YOUR ASSIGNMENT
Search the records below for the string "lost" and report only the number of lines that contain it.

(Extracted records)
□ □ □ □ □
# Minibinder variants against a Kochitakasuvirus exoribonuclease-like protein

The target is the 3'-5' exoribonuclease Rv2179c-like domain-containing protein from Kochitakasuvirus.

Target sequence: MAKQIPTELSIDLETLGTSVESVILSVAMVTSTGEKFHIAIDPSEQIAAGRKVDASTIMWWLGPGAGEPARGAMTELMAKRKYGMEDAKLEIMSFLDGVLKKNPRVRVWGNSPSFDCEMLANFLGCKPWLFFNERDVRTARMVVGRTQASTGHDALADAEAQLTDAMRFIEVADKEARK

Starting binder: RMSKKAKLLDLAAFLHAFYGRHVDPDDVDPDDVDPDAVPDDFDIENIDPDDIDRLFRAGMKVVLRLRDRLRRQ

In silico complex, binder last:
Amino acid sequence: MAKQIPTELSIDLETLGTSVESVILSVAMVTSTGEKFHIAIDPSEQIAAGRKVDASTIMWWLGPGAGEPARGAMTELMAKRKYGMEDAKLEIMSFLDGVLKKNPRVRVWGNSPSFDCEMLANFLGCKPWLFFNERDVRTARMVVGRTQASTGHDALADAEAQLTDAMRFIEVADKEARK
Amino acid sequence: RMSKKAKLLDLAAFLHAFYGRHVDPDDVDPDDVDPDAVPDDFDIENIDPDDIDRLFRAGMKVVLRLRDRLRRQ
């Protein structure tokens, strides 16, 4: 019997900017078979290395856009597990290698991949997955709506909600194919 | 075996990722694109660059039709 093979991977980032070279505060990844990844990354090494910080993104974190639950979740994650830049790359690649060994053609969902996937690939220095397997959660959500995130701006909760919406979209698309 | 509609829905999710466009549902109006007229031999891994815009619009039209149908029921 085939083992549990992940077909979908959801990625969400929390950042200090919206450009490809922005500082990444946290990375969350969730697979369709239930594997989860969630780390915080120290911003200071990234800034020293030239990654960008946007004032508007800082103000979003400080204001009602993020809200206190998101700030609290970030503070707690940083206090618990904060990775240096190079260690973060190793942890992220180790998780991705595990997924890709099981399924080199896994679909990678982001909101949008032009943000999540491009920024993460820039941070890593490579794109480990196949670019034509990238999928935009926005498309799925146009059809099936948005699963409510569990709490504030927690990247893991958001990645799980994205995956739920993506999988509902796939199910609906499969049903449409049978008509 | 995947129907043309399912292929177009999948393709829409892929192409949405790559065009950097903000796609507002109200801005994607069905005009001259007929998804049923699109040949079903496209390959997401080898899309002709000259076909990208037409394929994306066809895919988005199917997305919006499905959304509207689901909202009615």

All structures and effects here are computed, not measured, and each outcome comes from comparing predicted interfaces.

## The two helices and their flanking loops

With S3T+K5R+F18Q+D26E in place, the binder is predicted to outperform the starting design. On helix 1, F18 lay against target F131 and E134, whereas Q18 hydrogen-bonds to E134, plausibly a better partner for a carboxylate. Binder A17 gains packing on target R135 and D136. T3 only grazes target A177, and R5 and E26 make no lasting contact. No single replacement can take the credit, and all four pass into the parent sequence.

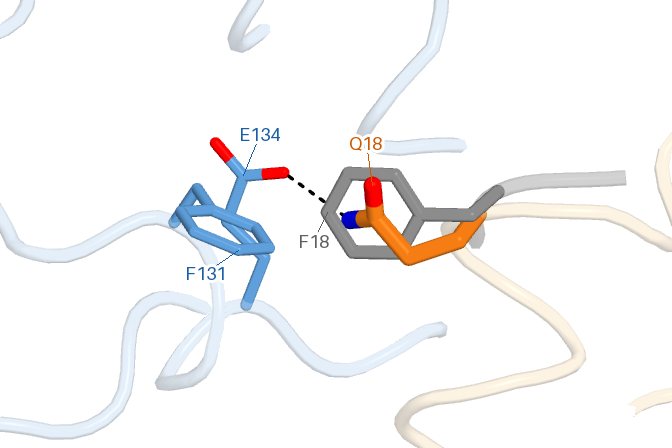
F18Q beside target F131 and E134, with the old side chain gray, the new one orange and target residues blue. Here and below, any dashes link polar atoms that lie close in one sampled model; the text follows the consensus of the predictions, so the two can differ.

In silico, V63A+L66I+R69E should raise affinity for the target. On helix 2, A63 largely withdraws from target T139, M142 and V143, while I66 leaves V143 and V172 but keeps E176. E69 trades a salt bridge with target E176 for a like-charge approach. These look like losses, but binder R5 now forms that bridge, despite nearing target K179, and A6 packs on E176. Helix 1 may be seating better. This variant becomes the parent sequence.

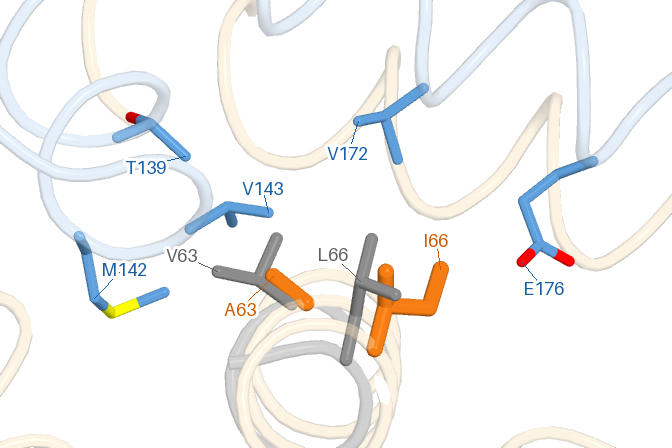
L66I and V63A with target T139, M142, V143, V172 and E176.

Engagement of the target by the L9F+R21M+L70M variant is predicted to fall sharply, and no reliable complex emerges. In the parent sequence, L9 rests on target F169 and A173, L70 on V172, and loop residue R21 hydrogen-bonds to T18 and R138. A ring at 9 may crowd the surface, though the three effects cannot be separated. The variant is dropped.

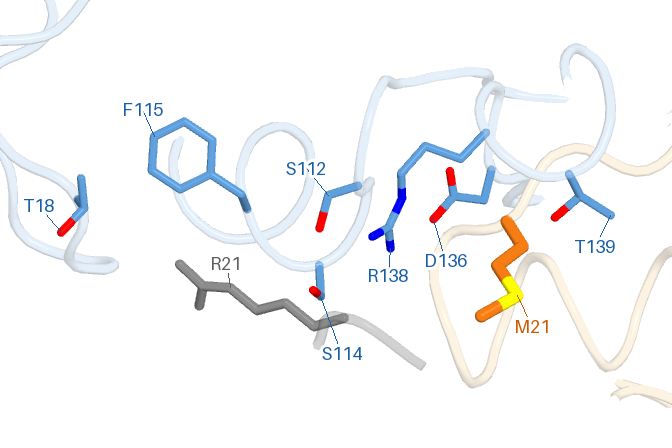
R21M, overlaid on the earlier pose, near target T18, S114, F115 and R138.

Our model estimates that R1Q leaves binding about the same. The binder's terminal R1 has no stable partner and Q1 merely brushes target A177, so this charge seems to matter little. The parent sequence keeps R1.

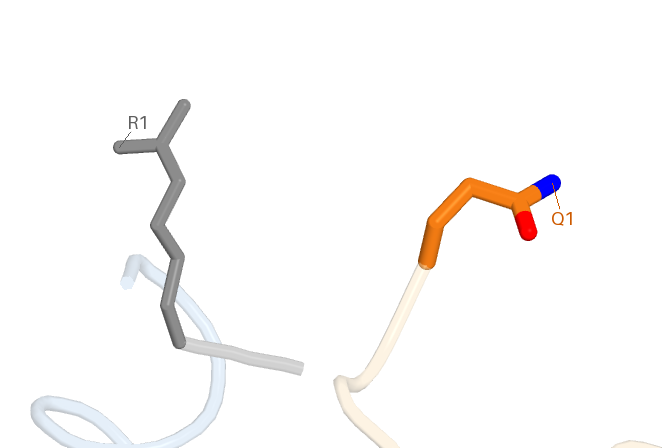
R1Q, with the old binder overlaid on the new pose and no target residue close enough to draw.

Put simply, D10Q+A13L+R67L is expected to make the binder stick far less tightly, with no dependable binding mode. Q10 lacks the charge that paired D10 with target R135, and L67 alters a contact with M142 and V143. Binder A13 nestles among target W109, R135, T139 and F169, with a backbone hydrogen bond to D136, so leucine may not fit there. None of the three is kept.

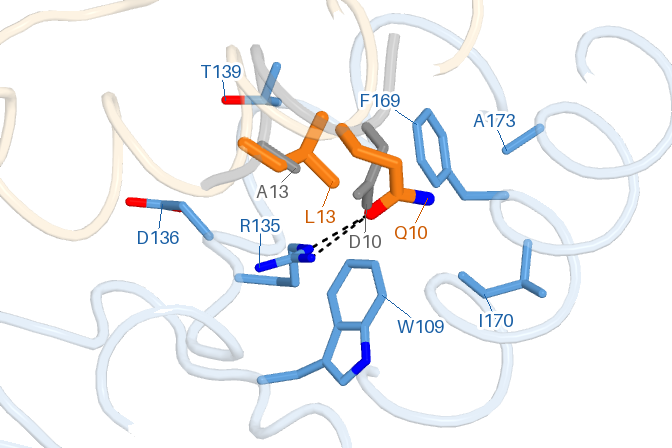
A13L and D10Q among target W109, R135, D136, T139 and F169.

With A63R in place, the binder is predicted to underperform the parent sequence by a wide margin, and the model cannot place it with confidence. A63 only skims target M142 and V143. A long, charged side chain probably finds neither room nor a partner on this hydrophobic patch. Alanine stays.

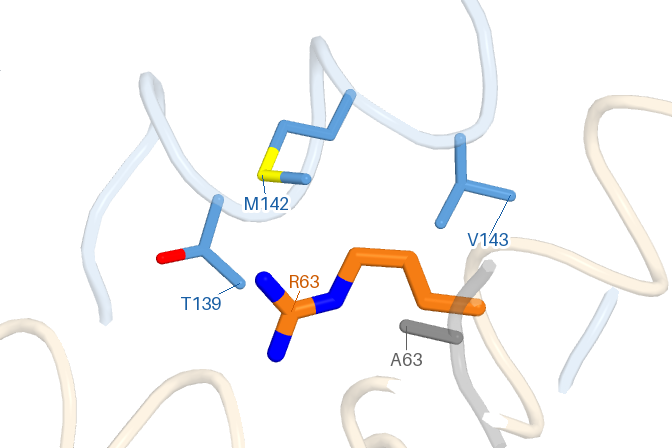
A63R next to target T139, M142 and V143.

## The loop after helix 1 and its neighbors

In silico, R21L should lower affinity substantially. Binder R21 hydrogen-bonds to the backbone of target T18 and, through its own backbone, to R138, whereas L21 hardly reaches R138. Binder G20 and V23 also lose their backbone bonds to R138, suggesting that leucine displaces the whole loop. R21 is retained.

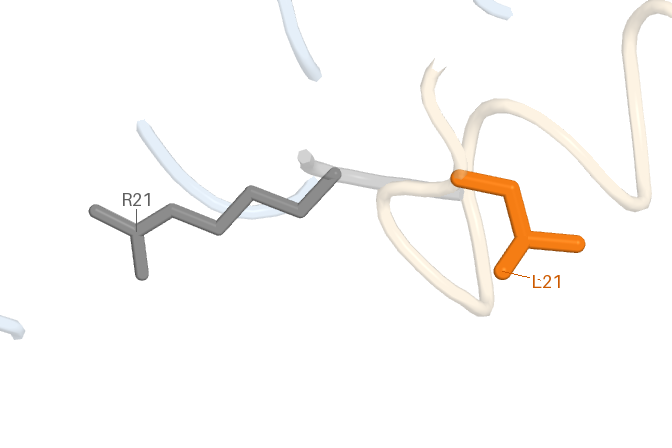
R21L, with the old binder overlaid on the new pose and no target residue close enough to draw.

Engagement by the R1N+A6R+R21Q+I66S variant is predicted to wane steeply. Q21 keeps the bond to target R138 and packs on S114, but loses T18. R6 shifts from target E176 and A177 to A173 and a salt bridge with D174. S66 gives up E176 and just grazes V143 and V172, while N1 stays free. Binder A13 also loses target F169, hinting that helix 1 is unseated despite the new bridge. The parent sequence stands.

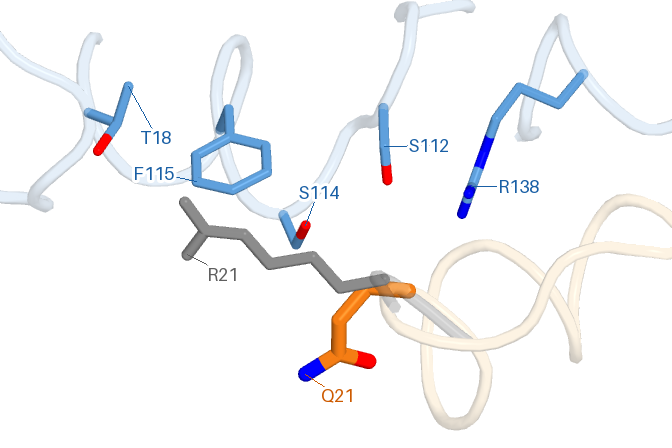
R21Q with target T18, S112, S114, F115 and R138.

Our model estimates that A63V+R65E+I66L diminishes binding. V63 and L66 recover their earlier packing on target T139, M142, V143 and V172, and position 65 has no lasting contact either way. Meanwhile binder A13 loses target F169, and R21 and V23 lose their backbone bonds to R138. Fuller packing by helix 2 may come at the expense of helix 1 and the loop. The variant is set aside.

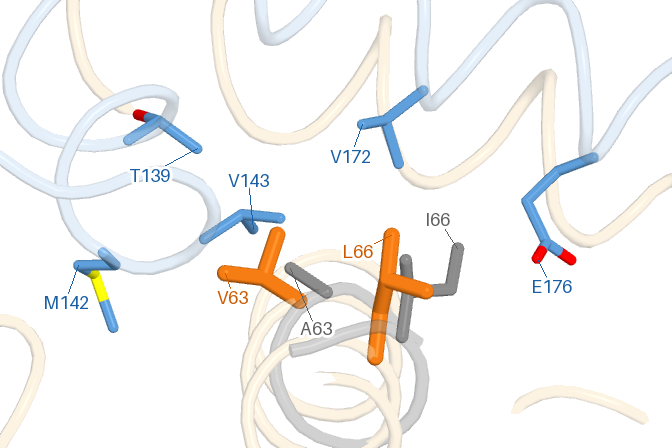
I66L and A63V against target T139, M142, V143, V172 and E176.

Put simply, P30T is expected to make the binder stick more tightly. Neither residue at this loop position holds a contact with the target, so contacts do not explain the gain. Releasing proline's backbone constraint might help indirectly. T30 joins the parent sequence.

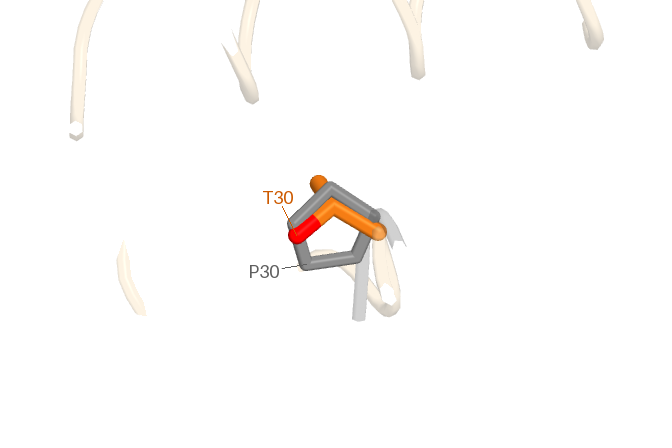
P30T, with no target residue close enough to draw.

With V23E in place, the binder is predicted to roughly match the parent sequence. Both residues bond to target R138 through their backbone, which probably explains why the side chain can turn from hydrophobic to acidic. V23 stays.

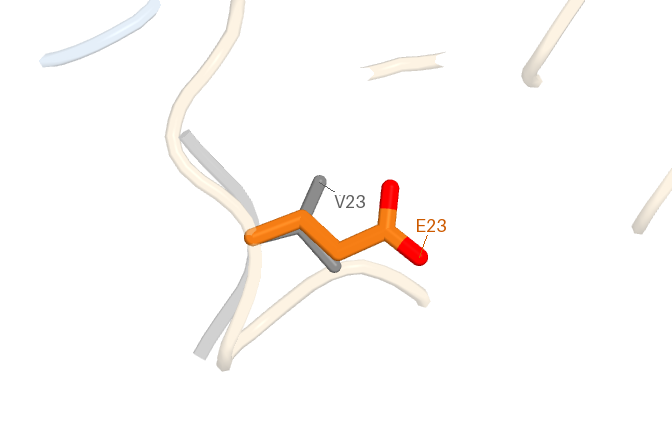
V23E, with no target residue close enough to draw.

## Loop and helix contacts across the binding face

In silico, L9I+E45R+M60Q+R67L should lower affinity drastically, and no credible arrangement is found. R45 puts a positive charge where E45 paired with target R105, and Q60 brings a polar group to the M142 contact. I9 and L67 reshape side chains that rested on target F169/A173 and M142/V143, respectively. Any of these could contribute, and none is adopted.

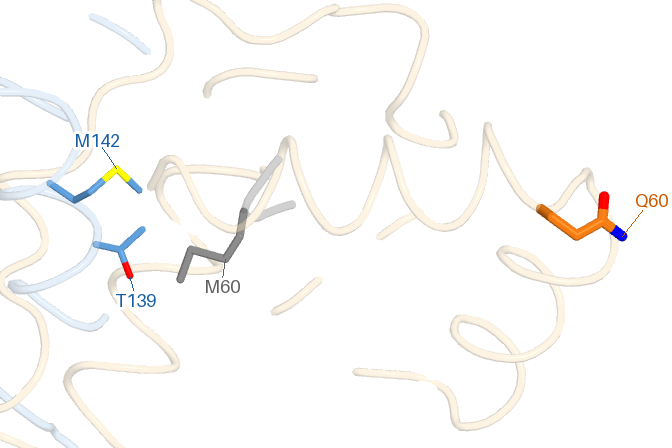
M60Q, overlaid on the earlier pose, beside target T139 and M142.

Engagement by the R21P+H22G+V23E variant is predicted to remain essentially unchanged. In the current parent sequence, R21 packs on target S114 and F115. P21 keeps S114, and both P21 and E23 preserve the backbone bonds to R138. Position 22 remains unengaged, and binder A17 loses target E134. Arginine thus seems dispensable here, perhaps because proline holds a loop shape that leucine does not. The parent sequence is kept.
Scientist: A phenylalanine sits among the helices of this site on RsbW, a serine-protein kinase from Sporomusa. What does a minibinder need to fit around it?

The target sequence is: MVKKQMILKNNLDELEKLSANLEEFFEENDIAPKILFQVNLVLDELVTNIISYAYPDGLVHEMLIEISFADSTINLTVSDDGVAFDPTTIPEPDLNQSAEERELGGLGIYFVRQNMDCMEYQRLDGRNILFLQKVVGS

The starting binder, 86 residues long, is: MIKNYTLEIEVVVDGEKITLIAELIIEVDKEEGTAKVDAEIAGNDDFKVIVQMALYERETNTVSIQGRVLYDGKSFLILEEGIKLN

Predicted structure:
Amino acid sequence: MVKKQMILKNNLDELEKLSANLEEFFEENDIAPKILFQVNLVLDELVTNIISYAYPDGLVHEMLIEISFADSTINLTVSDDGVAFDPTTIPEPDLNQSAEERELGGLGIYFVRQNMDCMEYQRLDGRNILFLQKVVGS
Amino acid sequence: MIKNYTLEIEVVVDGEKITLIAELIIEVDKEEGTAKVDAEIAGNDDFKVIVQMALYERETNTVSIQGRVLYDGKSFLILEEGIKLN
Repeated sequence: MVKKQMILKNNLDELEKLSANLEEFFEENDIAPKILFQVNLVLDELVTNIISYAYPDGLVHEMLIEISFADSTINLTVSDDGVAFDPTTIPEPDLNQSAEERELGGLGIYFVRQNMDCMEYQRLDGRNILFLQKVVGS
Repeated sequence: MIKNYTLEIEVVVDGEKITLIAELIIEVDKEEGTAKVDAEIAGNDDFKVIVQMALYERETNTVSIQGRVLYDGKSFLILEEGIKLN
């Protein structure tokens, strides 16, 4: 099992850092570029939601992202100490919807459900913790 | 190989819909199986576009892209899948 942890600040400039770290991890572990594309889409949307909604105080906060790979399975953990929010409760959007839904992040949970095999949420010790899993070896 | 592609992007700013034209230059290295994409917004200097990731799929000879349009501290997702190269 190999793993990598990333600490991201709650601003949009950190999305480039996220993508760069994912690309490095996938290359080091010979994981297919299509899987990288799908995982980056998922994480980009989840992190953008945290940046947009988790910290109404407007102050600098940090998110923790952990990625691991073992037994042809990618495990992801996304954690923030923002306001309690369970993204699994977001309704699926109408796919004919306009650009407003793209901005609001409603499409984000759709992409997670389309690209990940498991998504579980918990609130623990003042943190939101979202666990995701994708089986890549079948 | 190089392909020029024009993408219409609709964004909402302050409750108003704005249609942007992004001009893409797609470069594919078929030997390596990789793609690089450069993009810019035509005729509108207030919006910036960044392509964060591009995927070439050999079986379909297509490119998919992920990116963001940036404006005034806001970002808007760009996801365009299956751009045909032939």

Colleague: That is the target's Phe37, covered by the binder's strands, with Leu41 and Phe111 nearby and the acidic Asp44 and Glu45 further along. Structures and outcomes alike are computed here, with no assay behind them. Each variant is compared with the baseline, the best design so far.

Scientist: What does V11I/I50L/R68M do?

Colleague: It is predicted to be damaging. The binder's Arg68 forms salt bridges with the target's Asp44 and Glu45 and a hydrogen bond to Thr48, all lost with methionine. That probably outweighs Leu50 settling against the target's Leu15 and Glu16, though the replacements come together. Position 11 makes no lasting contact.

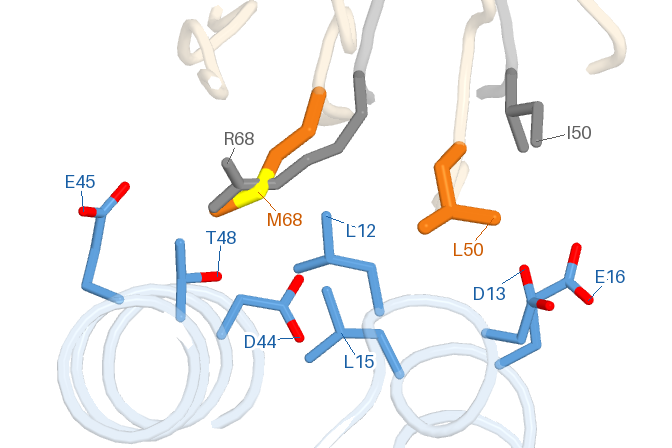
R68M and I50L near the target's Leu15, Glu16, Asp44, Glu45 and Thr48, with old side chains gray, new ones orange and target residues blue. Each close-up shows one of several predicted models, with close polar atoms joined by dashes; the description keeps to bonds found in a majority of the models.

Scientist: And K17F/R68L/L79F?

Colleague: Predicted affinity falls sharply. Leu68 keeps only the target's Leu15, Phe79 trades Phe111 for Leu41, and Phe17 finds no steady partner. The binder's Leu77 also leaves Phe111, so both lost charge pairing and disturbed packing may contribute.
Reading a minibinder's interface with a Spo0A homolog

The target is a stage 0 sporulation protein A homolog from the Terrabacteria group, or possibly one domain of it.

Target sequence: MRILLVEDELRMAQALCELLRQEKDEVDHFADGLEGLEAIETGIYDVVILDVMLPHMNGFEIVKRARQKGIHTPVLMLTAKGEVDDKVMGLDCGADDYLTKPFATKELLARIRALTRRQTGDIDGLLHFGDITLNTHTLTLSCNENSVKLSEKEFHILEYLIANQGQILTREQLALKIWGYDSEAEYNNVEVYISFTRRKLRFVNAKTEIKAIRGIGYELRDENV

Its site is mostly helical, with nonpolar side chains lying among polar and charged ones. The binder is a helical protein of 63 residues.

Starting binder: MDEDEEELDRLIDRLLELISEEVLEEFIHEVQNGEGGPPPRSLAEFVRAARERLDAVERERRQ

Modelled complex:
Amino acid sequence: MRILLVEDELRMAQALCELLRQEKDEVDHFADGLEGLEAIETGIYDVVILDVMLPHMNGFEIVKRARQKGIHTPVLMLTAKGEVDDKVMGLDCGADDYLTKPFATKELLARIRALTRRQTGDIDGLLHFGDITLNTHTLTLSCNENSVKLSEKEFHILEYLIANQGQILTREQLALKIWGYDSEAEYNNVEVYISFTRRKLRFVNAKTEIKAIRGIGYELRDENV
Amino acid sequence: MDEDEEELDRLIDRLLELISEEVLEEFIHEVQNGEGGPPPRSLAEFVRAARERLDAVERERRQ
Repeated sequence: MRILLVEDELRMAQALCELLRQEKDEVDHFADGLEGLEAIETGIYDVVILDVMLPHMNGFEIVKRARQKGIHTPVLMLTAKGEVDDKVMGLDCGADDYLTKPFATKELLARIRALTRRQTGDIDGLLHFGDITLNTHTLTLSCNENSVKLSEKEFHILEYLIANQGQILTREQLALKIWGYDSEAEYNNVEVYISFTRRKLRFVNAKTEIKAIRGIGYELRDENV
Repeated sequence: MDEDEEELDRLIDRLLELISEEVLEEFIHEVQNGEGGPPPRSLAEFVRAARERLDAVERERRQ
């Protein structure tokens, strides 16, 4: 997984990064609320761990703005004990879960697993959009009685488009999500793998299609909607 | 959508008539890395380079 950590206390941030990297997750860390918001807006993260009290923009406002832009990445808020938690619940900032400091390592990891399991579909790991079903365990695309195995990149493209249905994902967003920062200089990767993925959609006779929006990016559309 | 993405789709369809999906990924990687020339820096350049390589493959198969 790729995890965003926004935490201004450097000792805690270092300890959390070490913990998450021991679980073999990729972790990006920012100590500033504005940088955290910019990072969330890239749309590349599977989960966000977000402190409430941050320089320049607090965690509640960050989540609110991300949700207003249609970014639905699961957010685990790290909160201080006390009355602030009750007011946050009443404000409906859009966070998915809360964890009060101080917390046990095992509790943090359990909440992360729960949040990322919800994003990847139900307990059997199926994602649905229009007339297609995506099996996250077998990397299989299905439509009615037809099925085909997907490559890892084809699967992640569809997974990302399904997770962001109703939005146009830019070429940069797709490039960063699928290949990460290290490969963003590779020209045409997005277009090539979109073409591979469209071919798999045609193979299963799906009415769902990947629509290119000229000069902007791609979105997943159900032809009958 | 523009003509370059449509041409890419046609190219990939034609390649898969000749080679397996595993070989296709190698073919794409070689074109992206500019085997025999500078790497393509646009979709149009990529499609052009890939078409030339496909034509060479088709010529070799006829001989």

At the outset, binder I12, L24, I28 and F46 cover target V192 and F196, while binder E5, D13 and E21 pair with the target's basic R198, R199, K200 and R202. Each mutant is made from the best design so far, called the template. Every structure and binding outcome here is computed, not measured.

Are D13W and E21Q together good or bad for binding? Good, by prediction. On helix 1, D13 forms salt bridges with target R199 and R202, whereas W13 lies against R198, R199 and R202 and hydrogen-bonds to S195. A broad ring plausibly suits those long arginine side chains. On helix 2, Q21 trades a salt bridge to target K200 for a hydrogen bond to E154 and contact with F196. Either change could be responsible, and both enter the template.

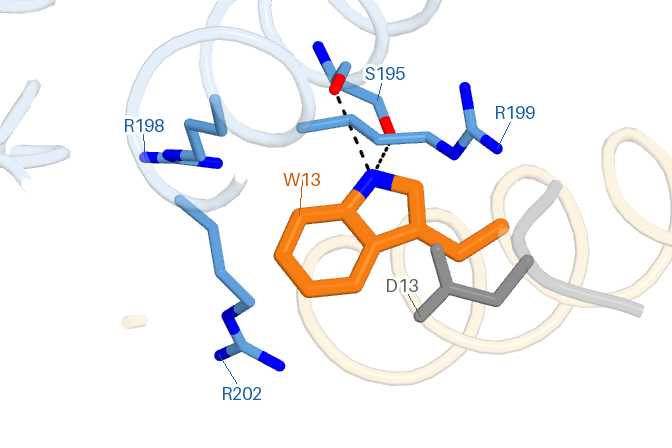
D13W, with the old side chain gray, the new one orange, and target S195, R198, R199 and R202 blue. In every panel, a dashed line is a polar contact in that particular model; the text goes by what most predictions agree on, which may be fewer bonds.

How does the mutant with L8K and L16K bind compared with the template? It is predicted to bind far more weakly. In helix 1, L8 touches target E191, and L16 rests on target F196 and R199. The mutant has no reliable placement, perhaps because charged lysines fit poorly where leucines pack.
□ □ □ □ □
ANSWER AREA
2